What we have just said is only valid for the past. Because the time of the plebiscite is now nearing. Everyone that is Upper-Silesian or that has a connection to Upper Silesia, connections of blood, of the soul, of economic existence, in short, all of Germany is looking at the Upper-Silesian corner, where not only its fate will be decided but that of the whole Fatherland. We know that the German Jews of Upper Silesia and all that live in the Reich, have been called to participate in the plebiscite by the peace treaty, and whose well-earned right the Allies are striving—hopefully unsuccessfully—to limit or nullify, are ready and will do their duty. Those who are abroad are getting ready to return to their homeland, to the places that witnessed their happy childhood games, of their blessed youth and which they will now see with such different eyes, with a heavy seriousness and a completely new, deepened tenderness, with the same attitude with which one approaches the sickbed of a dear relative…
That now in these last, holy, and serious weeks every, but truly every, division between the Jewish parties of Upper Silesia must be erased, [p2] no word need be said. May every free thought serve only one goal–the vote and its fortunate execution.
When the battle has been fought, when Germany greets the returning vote-fighters as jubilantly as months ago it greeted those who came streaming back from East- and West-Prussia; then it will be the right time, with fresh and free energy to deal with the internal matters of the Upper-Silesian Jewry.
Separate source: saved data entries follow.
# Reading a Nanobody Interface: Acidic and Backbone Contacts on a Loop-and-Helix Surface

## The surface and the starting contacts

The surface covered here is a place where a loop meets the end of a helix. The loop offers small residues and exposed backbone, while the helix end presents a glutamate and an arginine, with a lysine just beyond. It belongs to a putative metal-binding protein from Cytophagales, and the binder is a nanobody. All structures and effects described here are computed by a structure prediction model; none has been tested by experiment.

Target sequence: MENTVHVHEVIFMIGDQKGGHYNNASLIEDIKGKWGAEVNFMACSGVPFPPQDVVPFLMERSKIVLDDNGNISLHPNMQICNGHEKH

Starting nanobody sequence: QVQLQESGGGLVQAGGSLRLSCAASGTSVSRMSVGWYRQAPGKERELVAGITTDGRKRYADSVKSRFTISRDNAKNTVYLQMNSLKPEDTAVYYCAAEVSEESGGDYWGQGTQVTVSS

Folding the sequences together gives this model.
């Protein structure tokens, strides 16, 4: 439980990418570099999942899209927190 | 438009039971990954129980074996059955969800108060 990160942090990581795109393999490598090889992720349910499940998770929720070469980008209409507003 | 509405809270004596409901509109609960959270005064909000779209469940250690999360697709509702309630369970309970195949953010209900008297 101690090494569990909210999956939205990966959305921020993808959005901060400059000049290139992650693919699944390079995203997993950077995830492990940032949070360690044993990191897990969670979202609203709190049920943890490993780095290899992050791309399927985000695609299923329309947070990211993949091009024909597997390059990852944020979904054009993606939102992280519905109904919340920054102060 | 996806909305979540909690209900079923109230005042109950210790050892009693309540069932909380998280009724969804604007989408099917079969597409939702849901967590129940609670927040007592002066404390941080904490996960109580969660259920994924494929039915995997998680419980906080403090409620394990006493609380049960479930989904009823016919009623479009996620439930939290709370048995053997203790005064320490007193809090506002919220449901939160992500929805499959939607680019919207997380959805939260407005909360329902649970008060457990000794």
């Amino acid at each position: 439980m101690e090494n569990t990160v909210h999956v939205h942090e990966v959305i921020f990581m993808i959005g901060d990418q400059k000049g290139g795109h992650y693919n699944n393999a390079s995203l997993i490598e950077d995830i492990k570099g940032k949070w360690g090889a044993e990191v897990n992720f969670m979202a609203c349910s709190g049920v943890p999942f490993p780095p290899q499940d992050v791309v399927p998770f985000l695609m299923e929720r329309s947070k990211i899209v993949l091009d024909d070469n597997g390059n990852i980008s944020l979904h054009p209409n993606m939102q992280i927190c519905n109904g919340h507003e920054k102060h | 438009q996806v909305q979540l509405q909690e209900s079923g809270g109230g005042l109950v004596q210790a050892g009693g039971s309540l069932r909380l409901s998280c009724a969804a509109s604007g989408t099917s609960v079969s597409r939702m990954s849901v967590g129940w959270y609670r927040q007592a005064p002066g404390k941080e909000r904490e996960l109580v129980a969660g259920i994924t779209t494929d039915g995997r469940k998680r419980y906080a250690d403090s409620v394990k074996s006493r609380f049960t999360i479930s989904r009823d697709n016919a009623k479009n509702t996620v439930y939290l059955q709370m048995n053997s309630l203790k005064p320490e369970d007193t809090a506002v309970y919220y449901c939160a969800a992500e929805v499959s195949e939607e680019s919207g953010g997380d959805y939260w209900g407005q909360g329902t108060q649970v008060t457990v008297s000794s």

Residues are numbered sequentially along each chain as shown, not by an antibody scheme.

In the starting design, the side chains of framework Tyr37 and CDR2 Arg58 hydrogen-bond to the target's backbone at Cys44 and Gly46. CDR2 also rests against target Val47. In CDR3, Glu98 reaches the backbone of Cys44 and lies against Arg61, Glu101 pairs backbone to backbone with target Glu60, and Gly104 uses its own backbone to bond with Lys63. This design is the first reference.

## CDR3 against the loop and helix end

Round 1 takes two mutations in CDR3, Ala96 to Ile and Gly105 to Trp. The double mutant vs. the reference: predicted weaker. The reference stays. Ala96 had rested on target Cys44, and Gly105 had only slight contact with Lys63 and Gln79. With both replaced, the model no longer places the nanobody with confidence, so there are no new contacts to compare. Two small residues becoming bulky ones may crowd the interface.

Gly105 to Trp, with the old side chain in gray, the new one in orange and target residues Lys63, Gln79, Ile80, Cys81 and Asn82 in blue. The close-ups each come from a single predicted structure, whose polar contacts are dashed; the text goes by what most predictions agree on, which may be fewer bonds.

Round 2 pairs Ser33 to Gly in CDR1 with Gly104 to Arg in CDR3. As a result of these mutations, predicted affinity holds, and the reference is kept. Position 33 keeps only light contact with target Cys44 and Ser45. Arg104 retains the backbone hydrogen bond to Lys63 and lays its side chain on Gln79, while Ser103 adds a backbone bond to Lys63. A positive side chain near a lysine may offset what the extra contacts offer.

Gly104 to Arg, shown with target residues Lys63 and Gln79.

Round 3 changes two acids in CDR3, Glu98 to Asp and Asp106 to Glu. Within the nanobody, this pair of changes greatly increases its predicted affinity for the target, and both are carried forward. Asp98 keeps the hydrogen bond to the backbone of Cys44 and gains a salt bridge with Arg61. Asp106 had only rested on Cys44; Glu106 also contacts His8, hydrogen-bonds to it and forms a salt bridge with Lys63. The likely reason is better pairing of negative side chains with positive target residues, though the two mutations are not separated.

Then, then finally must Jewish liberalism wake from its paralysis, and the Upper-Silesian Jew, whose vitality and economic proficiency is beyond every doubt and every praise, will show that he who also leads in religious progress is willing and determined to march at the forefront of German Jewry.
In this spirit we greet you with the old miner’s greeting: “Glückauf!” my Upper-Silesian brothers and sisters who are twice as dear and important to us today.